**The input**
%%

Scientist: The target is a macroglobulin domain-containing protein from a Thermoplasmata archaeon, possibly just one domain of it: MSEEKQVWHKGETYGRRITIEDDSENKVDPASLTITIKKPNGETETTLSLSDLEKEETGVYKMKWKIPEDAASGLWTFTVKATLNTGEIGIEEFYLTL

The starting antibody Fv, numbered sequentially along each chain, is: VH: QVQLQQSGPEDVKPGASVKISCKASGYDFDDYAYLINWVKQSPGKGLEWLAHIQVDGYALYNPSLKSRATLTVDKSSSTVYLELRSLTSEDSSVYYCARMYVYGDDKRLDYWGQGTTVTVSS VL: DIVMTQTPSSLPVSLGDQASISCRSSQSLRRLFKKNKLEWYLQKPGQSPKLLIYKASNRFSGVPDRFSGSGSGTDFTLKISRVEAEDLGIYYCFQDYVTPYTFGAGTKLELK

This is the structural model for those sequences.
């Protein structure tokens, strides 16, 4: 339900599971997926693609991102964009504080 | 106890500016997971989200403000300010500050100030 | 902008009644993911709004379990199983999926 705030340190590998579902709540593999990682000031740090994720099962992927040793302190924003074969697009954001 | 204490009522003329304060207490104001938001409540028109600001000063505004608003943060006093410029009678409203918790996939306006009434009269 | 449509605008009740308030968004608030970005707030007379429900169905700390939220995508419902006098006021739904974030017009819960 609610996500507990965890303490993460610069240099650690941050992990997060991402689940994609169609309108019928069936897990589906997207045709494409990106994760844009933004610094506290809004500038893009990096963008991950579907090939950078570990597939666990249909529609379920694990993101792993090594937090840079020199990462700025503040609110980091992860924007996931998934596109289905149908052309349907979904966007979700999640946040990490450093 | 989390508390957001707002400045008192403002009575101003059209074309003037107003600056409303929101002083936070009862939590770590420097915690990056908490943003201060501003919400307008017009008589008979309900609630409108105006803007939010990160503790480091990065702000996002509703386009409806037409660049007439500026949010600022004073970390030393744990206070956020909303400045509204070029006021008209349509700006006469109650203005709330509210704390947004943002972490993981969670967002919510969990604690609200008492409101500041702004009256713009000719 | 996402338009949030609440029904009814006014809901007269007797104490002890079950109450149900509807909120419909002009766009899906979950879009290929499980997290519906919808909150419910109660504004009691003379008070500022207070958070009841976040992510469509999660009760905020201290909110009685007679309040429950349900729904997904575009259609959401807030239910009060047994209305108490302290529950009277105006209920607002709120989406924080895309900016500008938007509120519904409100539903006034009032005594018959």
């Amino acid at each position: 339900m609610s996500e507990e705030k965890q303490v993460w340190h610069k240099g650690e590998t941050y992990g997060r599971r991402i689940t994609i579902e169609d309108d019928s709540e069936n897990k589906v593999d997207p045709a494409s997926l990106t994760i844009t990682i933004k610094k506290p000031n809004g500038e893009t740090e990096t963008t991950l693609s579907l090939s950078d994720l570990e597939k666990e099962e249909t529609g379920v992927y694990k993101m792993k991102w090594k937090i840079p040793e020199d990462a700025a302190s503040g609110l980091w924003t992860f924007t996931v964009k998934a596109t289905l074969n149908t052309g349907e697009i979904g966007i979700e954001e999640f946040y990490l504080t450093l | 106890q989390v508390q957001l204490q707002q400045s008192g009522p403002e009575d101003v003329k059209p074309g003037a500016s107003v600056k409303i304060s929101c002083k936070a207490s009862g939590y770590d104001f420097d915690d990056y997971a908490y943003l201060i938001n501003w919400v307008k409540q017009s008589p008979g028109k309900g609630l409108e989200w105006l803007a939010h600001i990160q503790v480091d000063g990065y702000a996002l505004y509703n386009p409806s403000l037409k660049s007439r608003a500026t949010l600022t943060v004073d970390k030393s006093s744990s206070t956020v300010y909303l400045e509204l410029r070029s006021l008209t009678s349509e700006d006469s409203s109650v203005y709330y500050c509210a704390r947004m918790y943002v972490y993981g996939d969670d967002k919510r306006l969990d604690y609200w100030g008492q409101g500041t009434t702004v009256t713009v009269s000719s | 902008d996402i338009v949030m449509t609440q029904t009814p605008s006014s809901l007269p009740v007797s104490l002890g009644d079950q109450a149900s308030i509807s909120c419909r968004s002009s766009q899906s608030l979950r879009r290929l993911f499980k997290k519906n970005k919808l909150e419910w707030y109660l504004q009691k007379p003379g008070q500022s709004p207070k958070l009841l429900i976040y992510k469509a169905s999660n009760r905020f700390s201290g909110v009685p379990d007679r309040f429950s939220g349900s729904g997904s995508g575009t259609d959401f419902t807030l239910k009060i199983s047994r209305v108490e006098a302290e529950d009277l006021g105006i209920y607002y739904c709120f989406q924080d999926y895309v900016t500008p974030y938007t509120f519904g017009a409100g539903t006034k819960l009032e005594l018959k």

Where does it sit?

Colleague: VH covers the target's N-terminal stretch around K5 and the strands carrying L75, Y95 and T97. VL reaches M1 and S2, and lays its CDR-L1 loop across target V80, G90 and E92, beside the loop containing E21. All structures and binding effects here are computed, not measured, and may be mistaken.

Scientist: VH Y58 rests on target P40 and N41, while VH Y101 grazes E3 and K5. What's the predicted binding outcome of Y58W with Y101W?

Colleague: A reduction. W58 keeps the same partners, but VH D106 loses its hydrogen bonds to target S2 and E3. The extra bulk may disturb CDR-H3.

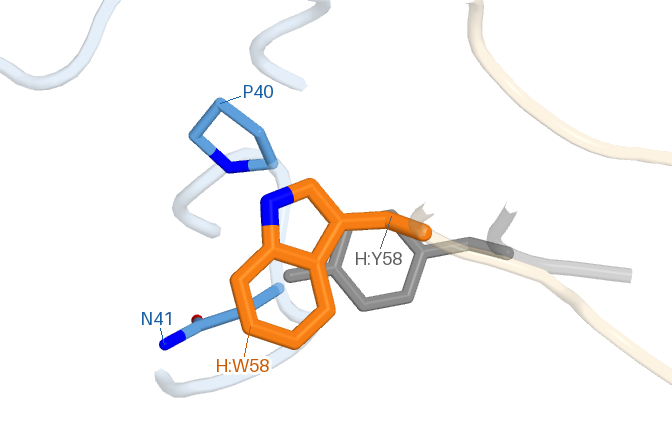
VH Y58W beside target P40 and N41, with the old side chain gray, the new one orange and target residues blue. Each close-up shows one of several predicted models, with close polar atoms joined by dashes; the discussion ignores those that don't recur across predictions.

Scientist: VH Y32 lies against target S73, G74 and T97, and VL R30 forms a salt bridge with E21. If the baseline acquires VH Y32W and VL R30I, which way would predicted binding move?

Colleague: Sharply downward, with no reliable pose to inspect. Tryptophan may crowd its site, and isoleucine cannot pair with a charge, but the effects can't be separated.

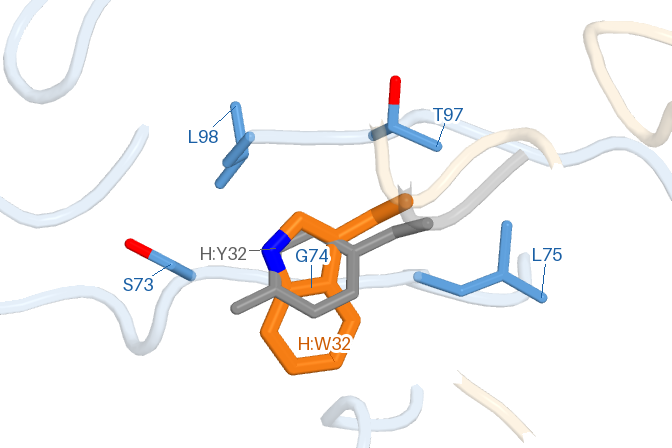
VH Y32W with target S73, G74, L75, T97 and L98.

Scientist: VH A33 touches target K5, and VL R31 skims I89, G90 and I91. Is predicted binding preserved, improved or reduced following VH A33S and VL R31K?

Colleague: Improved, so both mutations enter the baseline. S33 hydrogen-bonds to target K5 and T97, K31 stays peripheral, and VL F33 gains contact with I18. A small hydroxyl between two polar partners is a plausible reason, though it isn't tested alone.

%%

**Exercise directions**
Set down the records precisely as they appear. Any picture stays out.

**Exercise answer**
Scientist: The target is a macroglobulin domain-containing protein from a Thermoplasmata archaeon, possibly just one domain of it: MSEEKQVWHKGETYGRRITIEDDSENKVDPASLTITIKKPNGETETTLSLSDLEKEETGVYKMKWKIPEDAASGLWTFTVKATLNTGEIGIEEFYLTL

The starting antibody Fv, numbered sequentially along each chain, is: VH: QVQLQQSGPEDVKPGASVKISCKASGYDFDDYAYLINWVKQSPGKGLEWLAHIQVDGYALYNPSLKSRATLTVDKSSSTVYLELRSLTSEDSSVYYCARMYVYGDDKRLDYWGQGTTVTVSS VL: DIVMTQTPSSLPVSLGDQASISCRSSQSLRRLFKKNKLEWYLQKPGQSPKLLIYKASNRFSGVPDRFSGSGSGTDFTLKISRVEAEDLGIYYCFQDYVTPYTFGAGTKLELK

This is the structural model for those sequences.
């Protein structure tokens, strides 16, 4: 339900599971997926693609991102964009504080 | 106890500016997971989200403000300010500050100030 | 902008009644993911709004379990199983999926 705030340190590998579902709540593999990682000031740090994720099962992927040793302190924003074969697009954001 | 204490009522003329304060207490104001938001409540028109600001000063505004608003943060006093410029009678409203918790996939306006009434009269 | 449509605008009740308030968004608030970005707030007379429900169905700390939220995508419902006098006021739904974030017009819960 609610996500507990965890303490993460610069240099650690941050992990997060991402689940994609169609309108019928069936897990589906997207045709494409990106994760844009933004610094506290809004500038893009990096963008991950579907090939950078570990597939666990249909529609379920694990993101792993090594937090840079020199990462700025503040609110980091992860924007996931998934596109289905149908052309349907979904966007979700999640946040990490450093 | 989390508390957001707002400045008192403002009575101003059209074309003037107003600056409303929101002083936070009862939590770590420097915690990056908490943003201060501003919400307008017009008589008979309900609630409108105006803007939010990160503790480091990065702000996002509703386009409806037409660049007439500026949010600022004073970390030393744990206070956020909303400045509204070029006021008209349509700006006469109650203005709330509210704390947004943002972490993981969670967002919510969990604690609200008492409101500041702004009256713009000719 | 996402338009949030609440029904009814006014809901007269007797104490002890079950109450149900509807909120419909002009766009899906979950879009290929499980997290519906919808909150419910109660504004009691003379008070500022207070958070009841976040992510469509999660009760905020201290909110009685007679309040429950349900729904997904575009259609959401807030239910009060047994209305108490302290529950009277105006209920607002709120989406924080895309900016500008938007509120519904409100539903006034009032005594018959």
């Amino acid at each position: 339900m609610s996500e507990e705030k965890q303490v993460w340190h610069k240099g650690e590998t941050y992990g997060r599971r991402i689940t994609i579902e169609d309108d019928s709540e069936n897990k589906v593999d997207p045709a494409s997926l990106t994760i844009t990682i933004k610094k506290p000031n809004g500038e893009t740090e990096t963008t991950l693609s579907l090939s950078d994720l570990e597939k666990e099962e249909t529609g379920v992927y694990k993101m792993k991102w090594k937090i840079p040793e020199d990462a700025a302190s503040g609110l980091w924003t992860f924007t996931v964009k998934a596109t289905l074969n149908t052309g349907e697009i979904g966007i979700e954001e999640f946040y990490l504080t450093l | 106890q989390v508390q957001l204490q707002q400045s008192g009522p403002e009575d101003v003329k059209p074309g003037a500016s107003v600056k409303i304060s929101c002083k936070a207490s009862g939590y770590d104001f420097d915690d990056y997971a908490y943003l201060i938001n501003w919400v307008k409540q017009s008589p008979g028109k309900g609630l409108e989200w105006l803007a939010h600001i990160q503790v480091d000063g990065y702000a996002l505004y509703n386009p409806s403000l037409k660049s007439r608003a500026t949010l600022t943060v004073d970390k030393s006093s744990s206070t956020v300010y909303l400045e509204l410029r070029s006021l008209t009678s349509e700006d006469s409203s109650v203005y709330y500050c509210a704390r947004m918790y943002v972490y993981g996939d969670d967002k919510r306006l969990d604690y609200w100030g008492q409101g500041t009434t702004v009256t713009v009269s000719s | 902008d996402i338009v949030m449509t609440q029904t009814p605008s006014s809901l007269p009740v007797s104490l002890g009644d079950q109450a149900s308030i509807s909120c419909r968004s002009s766009q899906s608030l979950r879009r290929l993911f499980k997290k519906n970005k919808l909150e419910w707030y109660l504004q009691k007379p003379g008070q500022s709004p207070k958070l009841l429900i976040y992510k469509a169905s999660n009760r905020f700390s201290g909110v009685p379990d007679r309040f429950s939220g349900s729904g997904s995508g575009t259609d959401f419902t807030l239910k009060i199983s047994r209305v108490e006098a302290e529950d009277l006021g105006i209920y607002y739904c709120f989406q924080d999926y895309v900016t500008p974030y938007t509120f519904g017009a409100g539903t006034k819960l009032e005594l018959k």

Where does it sit?

Colleague: VH covers the target's N-terminal stretch around K5 and the strands carrying L75, Y95 and T97. VL reaches M1 and S2, and lays its CDR-L1 loop across target V80, G90 and E92, beside the loop containing E21. All structures and binding effects here are computed, not measured, and may be mistaken.

Scientist: VH Y58 rests on target P40 and N41, while VH Y101 grazes E3 and K5. What's the predicted binding outcome of Y58W with Y101W?

Colleague: A reduction. W58 keeps the same partners, but VH D106 loses its hydrogen bonds to target S2 and E3. The extra bulk may disturb CDR-H3.

VH Y58W beside target P40 and N41, with the old side chain gray, the new one orange and target residues blue. Each close-up shows one of several predicted models, with close polar atoms joined by dashes; the discussion ignores those that don't recur across predictions.

Scientist: VH Y32 lies against target S73, G74 and T97, and VL R30 forms a salt bridge with E21. If the baseline acquires VH Y32W and VL R30I, which way would predicted binding move?

Colleague: Sharply downward, with no reliable pose to inspect. Tryptophan may crowd its site, and isoleucine cannot pair with a charge, but the effects can't be separated.

VH Y32W with target S73, G74, L75, T97 and L98.

Scientist: VH A33 touches target K5, and VL R31 skims I89, G90 and I91. Is predicted binding preserved, improved or reduced following VH A33S and VL R31K?

Colleague: Improved, so both mutations enter the baseline. S33 hydrogen-bonds to target K5 and T97, K31 stays peripheral, and VL F33 gains contact with I18. A small hydroxyl between two polar partners is a plausible reason, though it isn't tested alone.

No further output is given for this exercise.